[Supplied material]
•••

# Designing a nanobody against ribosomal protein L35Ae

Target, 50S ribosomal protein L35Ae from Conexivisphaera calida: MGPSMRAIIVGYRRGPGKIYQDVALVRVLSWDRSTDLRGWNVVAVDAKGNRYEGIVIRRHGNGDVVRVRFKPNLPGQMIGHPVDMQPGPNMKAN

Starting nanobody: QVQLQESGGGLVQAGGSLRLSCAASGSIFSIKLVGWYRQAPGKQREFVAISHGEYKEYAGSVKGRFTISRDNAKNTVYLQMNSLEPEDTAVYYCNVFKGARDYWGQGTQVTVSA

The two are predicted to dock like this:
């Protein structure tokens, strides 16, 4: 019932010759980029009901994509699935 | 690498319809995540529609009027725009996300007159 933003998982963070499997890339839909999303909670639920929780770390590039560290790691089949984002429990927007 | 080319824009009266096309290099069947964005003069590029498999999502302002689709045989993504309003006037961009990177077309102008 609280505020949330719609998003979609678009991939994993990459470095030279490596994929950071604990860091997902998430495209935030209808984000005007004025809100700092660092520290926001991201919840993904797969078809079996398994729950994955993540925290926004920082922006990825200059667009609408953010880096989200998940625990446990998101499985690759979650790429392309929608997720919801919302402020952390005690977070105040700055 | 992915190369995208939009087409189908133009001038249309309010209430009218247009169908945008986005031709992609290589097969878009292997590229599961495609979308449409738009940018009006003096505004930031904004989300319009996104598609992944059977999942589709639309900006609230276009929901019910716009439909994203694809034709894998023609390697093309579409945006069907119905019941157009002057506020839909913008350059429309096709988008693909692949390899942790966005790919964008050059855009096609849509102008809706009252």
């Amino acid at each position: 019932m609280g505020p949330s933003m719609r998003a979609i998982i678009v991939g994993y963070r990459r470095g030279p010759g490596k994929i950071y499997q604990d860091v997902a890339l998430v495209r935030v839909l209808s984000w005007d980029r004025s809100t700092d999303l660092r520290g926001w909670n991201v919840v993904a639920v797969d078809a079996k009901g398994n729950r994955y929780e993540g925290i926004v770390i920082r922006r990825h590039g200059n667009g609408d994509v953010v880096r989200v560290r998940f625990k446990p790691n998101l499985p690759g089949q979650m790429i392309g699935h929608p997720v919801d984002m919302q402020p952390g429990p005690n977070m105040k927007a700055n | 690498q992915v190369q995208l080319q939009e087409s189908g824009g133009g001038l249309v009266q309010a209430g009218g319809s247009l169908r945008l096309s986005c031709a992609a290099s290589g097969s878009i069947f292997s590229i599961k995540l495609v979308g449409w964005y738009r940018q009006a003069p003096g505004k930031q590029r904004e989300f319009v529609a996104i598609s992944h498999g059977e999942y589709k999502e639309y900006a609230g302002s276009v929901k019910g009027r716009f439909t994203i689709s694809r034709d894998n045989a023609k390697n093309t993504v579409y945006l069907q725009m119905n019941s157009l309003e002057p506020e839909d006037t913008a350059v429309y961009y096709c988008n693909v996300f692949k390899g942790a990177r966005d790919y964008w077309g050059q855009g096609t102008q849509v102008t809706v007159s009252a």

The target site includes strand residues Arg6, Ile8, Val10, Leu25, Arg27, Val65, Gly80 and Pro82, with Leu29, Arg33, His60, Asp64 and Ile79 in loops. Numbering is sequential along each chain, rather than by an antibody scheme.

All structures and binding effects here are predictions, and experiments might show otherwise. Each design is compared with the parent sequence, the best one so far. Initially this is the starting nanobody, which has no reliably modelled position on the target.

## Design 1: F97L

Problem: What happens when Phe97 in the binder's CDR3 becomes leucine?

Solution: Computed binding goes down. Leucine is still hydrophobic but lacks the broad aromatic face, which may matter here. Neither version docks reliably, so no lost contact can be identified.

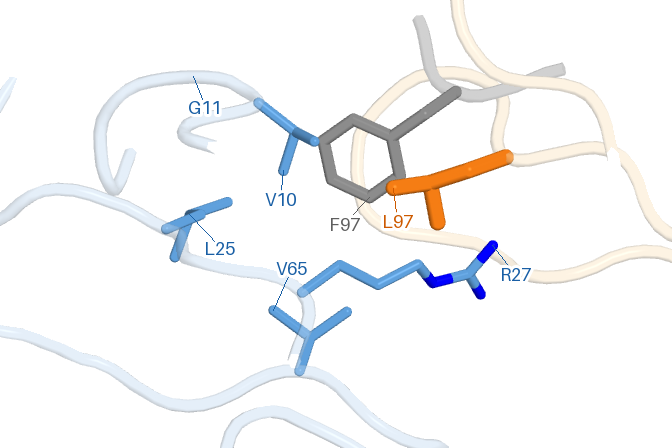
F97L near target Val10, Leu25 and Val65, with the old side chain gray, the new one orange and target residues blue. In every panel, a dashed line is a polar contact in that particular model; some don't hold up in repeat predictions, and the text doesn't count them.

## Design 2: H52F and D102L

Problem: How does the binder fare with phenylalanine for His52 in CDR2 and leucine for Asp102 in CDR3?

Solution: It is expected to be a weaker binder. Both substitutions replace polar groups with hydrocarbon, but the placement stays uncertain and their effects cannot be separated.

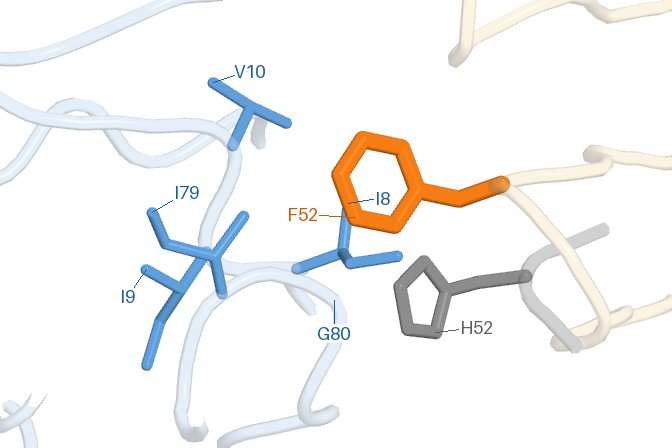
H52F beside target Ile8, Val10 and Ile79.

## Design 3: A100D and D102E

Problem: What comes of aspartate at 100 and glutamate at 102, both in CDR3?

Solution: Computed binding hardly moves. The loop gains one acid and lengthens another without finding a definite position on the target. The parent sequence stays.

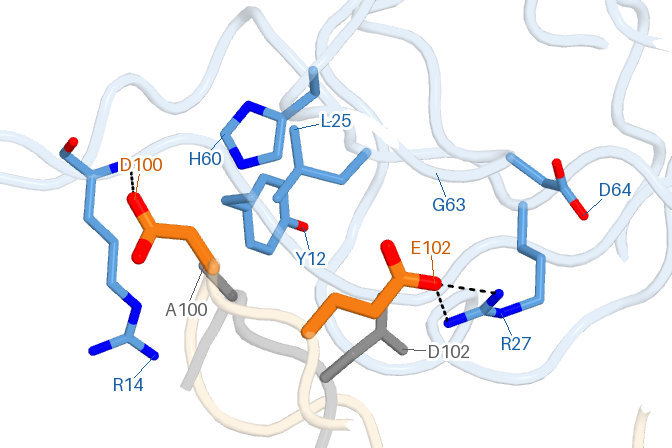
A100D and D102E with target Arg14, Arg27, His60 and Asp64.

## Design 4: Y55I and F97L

•••

[Task description] Please repeat, exactly as written, the lines in the records above, starting with the one that has "Solution: It is" and going on through the one that has "Problem: What comes". Pictures are to be left out.

[Solution to this exercise]
Solution: It is expected to be a weaker binder. Both substitutions replace polar groups with hydrocarbon, but the placement stays uncertain and their effects cannot be separated.

H52F beside target Ile8, Val10 and Ile79.

## Design 3: A100D and D102E

Problem: What comes of aspartate at 100 and glutamate at 102, both in CDR3?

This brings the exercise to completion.